Setelahnya, berdasarkan hasil investigasi, baik TNI maupun Polri akan menghukum personel masing-masing. Hukuman yang akan diberikan bergantung pada hasil temuan penyelidikan.
Johni Asadoma mengatakan, kepolisian akan memanggil pihak-pihak yang terlibat, mulai dari penyelenggara pertandingan futsal sampai serangan terhadap pos polisi. Diketahui pihak penyelenggara adalah salah satu anggota DPRD Kota Kupang.
Menurut Johni, pertandingan antarinstansi itu tidak mengantongi izin dari Polri.
"Kita akan memproses hukum, memanggil, memeriksa, meminta keterangan pihak panitia penyelenggara yang tidak mempunyai izin dalam penyelenggaraan kejuaraan ini," ungkapnya dalam konferensi pers, Kamis (20/04).
Baca juga:
Pada kesempatan yang sama Kasrem 161/Wira Sakti, Kolonel Cpl.
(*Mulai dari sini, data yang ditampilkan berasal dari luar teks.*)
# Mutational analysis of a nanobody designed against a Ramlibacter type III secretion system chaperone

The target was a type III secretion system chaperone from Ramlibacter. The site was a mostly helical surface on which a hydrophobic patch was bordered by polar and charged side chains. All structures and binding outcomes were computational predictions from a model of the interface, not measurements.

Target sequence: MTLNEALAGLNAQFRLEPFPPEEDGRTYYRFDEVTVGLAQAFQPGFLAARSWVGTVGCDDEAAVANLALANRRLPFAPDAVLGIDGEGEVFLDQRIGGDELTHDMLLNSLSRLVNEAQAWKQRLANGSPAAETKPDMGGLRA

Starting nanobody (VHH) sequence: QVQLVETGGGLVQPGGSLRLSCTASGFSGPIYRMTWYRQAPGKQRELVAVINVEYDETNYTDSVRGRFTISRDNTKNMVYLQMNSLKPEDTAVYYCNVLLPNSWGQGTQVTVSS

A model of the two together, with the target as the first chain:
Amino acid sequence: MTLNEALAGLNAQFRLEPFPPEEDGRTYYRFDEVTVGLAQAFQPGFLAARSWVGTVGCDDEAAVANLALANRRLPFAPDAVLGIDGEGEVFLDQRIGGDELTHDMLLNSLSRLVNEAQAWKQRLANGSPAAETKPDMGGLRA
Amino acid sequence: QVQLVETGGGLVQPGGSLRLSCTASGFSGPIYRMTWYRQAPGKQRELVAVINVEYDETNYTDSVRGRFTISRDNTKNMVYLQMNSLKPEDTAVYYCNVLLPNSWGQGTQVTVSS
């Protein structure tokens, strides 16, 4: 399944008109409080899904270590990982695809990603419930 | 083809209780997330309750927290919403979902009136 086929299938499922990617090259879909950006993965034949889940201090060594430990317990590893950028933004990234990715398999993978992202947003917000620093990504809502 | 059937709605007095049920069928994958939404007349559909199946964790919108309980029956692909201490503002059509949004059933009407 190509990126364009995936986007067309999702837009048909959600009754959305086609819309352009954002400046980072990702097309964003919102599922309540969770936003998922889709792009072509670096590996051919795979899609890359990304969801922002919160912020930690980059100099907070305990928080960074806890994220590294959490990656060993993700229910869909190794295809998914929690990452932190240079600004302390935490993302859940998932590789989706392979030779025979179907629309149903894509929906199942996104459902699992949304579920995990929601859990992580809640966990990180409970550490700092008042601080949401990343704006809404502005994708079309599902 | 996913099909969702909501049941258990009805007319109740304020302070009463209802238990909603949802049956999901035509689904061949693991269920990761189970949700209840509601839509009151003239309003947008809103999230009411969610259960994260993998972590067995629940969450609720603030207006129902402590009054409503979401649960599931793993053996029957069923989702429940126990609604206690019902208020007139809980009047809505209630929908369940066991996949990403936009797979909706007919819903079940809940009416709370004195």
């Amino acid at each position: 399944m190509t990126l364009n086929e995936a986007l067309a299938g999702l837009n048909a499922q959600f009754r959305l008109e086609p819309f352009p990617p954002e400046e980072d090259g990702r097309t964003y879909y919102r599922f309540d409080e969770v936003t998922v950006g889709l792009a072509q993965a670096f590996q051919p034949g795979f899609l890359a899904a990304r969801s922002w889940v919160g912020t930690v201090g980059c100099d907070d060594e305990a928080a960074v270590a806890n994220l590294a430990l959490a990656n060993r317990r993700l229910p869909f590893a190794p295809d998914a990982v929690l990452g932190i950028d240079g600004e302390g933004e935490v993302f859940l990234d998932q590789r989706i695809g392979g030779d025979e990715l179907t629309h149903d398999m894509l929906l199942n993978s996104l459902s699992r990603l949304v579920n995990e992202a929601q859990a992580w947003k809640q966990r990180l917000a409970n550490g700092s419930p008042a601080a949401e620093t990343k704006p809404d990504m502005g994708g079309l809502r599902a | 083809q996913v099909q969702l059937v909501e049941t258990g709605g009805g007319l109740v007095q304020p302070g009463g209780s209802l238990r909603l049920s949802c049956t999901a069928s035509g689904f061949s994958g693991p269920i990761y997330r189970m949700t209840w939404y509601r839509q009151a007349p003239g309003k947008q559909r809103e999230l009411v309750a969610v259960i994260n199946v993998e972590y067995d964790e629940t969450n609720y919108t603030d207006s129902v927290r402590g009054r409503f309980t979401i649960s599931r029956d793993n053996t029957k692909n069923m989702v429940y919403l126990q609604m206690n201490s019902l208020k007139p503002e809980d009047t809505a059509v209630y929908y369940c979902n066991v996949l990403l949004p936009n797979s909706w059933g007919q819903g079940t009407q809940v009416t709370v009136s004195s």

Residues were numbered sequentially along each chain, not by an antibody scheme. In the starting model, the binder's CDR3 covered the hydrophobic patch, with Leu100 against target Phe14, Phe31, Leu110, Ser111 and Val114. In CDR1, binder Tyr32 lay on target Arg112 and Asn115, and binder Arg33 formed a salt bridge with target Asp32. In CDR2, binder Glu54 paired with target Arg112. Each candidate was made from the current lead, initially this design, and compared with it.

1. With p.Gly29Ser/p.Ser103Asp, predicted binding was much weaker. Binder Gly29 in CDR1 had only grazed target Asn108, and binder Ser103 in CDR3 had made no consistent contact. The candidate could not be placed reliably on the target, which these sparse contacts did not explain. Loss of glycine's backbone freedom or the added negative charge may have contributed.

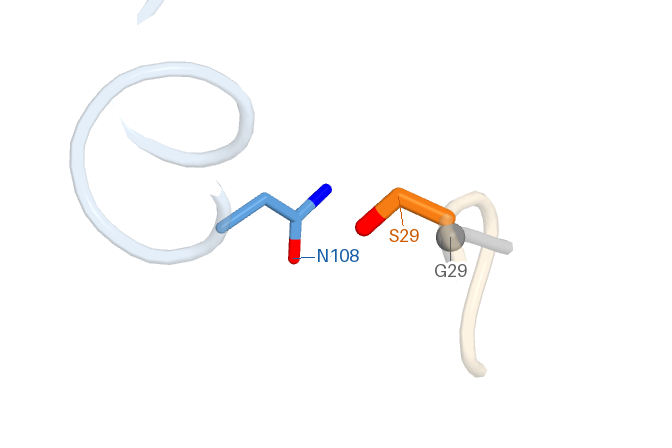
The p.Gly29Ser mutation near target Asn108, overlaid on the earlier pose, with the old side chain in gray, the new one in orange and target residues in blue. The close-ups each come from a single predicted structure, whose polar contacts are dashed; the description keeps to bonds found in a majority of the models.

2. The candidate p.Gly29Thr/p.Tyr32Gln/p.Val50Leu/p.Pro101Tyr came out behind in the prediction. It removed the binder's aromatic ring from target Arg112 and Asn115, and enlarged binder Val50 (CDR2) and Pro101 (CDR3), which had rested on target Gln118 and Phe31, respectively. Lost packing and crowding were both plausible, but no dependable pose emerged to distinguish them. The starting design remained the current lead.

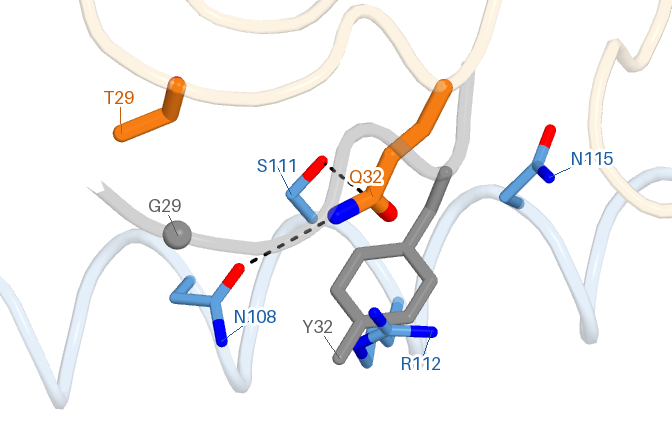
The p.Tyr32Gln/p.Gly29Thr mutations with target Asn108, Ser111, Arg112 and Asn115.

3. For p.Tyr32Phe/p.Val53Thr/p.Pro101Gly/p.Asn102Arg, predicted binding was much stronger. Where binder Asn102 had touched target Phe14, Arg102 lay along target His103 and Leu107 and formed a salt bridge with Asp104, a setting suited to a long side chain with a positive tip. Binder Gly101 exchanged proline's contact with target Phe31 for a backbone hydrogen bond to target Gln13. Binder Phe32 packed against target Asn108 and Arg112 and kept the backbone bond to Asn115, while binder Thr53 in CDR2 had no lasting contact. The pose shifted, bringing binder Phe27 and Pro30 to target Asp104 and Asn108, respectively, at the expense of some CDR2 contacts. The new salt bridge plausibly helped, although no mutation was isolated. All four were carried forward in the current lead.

Simon Petrus Kamlasi, yang mewakili Danrem, menegaskan investigasi diperlukan agar penindakan berdasarkan bukti-bukti di lapangan.
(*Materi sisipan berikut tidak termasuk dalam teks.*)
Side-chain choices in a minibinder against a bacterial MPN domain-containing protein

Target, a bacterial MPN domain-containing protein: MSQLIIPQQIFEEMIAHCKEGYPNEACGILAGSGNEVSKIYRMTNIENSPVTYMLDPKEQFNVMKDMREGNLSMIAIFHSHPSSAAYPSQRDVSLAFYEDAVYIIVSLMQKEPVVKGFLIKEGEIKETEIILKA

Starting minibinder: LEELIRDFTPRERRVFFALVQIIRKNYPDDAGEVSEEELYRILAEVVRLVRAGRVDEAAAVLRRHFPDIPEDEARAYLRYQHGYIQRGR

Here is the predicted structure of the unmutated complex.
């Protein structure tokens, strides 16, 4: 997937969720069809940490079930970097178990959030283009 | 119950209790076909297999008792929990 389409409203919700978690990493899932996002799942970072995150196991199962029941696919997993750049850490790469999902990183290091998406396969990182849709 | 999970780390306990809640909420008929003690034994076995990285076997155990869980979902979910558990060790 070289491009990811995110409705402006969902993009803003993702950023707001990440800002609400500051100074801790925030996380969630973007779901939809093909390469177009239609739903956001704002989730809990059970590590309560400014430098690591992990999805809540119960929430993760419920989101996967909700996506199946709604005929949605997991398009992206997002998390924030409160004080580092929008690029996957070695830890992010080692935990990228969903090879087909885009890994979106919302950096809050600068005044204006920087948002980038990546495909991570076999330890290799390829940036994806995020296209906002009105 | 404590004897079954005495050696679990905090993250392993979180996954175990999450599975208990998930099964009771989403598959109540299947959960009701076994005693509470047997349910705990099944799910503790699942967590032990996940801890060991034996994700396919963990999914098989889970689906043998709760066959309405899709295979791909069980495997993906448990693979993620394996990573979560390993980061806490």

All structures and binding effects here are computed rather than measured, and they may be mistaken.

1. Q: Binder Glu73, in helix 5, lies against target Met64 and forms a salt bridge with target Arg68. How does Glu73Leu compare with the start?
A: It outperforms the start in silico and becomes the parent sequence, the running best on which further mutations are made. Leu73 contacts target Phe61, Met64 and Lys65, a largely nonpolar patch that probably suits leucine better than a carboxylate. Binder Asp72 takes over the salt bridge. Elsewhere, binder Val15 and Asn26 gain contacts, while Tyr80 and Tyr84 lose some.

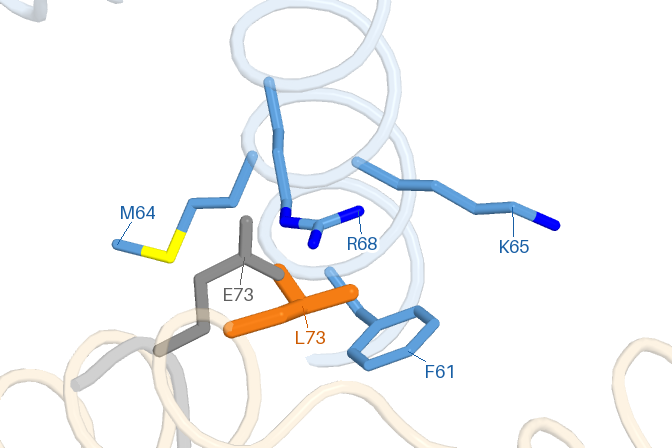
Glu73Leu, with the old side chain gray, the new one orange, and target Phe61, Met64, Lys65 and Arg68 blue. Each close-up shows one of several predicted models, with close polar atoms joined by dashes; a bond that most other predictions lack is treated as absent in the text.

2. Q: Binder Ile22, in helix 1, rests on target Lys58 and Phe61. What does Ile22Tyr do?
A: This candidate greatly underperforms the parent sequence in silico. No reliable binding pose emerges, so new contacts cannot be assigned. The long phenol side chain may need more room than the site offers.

"Anggota yang bersalah akan ditindak dan tentunya perlu bukti, tidak saja berdasarkan video-video beredar," kata Simon.
Bagaimana kronologi bentrok TNI-Polri di Kupang?
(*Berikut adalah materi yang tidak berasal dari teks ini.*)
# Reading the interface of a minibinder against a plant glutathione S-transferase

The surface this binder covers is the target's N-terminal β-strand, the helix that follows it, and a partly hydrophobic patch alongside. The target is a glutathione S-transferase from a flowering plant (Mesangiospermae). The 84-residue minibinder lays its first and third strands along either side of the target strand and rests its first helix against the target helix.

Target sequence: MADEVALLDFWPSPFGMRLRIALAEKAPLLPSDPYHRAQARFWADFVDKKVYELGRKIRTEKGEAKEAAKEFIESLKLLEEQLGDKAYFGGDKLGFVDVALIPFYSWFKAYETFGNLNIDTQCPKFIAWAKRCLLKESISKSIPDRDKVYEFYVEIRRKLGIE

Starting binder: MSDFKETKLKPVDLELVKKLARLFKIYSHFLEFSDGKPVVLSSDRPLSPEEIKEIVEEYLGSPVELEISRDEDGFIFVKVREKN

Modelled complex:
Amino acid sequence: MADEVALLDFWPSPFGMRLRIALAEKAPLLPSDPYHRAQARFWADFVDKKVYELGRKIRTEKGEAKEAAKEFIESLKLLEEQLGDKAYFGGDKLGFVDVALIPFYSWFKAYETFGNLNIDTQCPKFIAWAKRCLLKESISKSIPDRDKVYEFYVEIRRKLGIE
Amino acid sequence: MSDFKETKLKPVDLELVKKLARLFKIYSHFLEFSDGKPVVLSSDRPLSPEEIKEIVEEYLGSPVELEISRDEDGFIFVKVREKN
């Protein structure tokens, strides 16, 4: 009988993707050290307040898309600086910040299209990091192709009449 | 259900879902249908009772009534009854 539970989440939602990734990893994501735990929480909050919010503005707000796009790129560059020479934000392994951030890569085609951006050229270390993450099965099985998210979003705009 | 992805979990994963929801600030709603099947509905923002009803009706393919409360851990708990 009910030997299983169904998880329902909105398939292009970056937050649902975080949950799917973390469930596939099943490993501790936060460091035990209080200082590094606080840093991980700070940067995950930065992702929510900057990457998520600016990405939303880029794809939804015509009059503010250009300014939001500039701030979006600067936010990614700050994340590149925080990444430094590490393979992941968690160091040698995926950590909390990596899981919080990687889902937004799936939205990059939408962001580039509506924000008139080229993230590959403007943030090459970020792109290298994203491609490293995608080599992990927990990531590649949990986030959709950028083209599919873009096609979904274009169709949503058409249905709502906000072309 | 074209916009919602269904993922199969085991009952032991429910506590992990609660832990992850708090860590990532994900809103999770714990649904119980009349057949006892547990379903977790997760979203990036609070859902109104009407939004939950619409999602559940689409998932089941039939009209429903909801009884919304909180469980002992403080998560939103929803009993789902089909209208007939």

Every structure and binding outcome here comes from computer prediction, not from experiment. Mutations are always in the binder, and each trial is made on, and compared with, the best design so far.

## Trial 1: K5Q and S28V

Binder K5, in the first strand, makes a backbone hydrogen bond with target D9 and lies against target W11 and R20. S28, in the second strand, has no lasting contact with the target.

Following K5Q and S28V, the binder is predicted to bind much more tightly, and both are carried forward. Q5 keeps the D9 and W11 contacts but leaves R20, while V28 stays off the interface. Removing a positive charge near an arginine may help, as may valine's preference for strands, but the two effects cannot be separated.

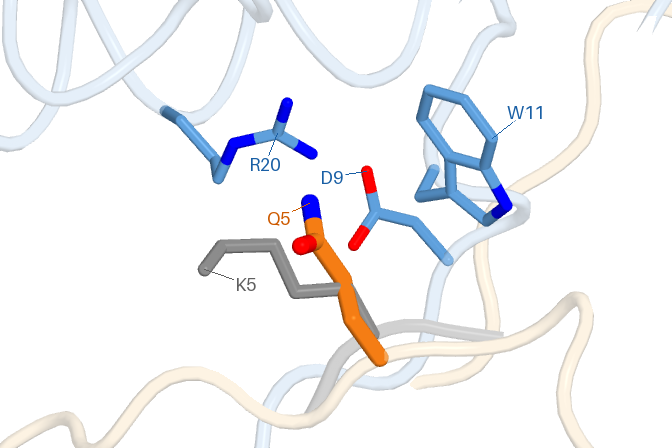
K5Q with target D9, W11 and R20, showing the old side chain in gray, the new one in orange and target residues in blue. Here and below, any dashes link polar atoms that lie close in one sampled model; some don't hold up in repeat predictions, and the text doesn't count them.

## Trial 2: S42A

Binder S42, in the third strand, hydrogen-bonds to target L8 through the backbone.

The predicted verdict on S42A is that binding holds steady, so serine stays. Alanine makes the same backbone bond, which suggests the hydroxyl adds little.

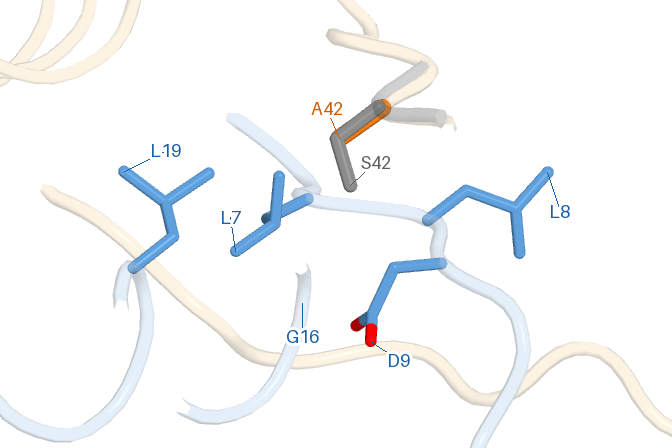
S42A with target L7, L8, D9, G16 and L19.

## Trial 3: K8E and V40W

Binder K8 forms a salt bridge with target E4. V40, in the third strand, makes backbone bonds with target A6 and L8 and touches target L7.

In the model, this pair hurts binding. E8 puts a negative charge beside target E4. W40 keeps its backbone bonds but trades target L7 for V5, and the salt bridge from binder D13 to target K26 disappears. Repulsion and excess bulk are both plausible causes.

Peristiwa pengrusakan terjadi setelah kericuhan di salah satu tribun Gedung Olahraga (GOR) Flobamora Oepoi Kupang.
Saat itu berlangsung pertandingan final Marcking Cup II antara Ranaka Polda melawan Dinas Pendidikan dan Kebudayaan Kabupaten Timor Tengah Selatan (TTS), yang dimulai sekitar pukul 21.30 WITA.
Polisi Militer (POM) TNI Angkatan Darat yang melakukan pengamanan menegur pendukung tim futsal Polda NTT jelang akhir babak pertama. Pendukung tim futsal Polda NTT sangat penuh di tribun hingga ada yang melompat atau jatuh ke sisi lapangan karena berdesakan.
Johni Asadoma mengatakan hal tersebut menimbulkan selisih paham saat ada anggota polisi yang jatuh dari tribun dan diamankan anggota POM.
Setelahnya, POM yang bertugas mengamankan, meminta panitia menghentikan pertandingan babak pertama itu.
"Terjadi kesalahpahaman di situ dan terjadi bentrokan antar anggota Polri dan POM di dalam GOR," kata dia.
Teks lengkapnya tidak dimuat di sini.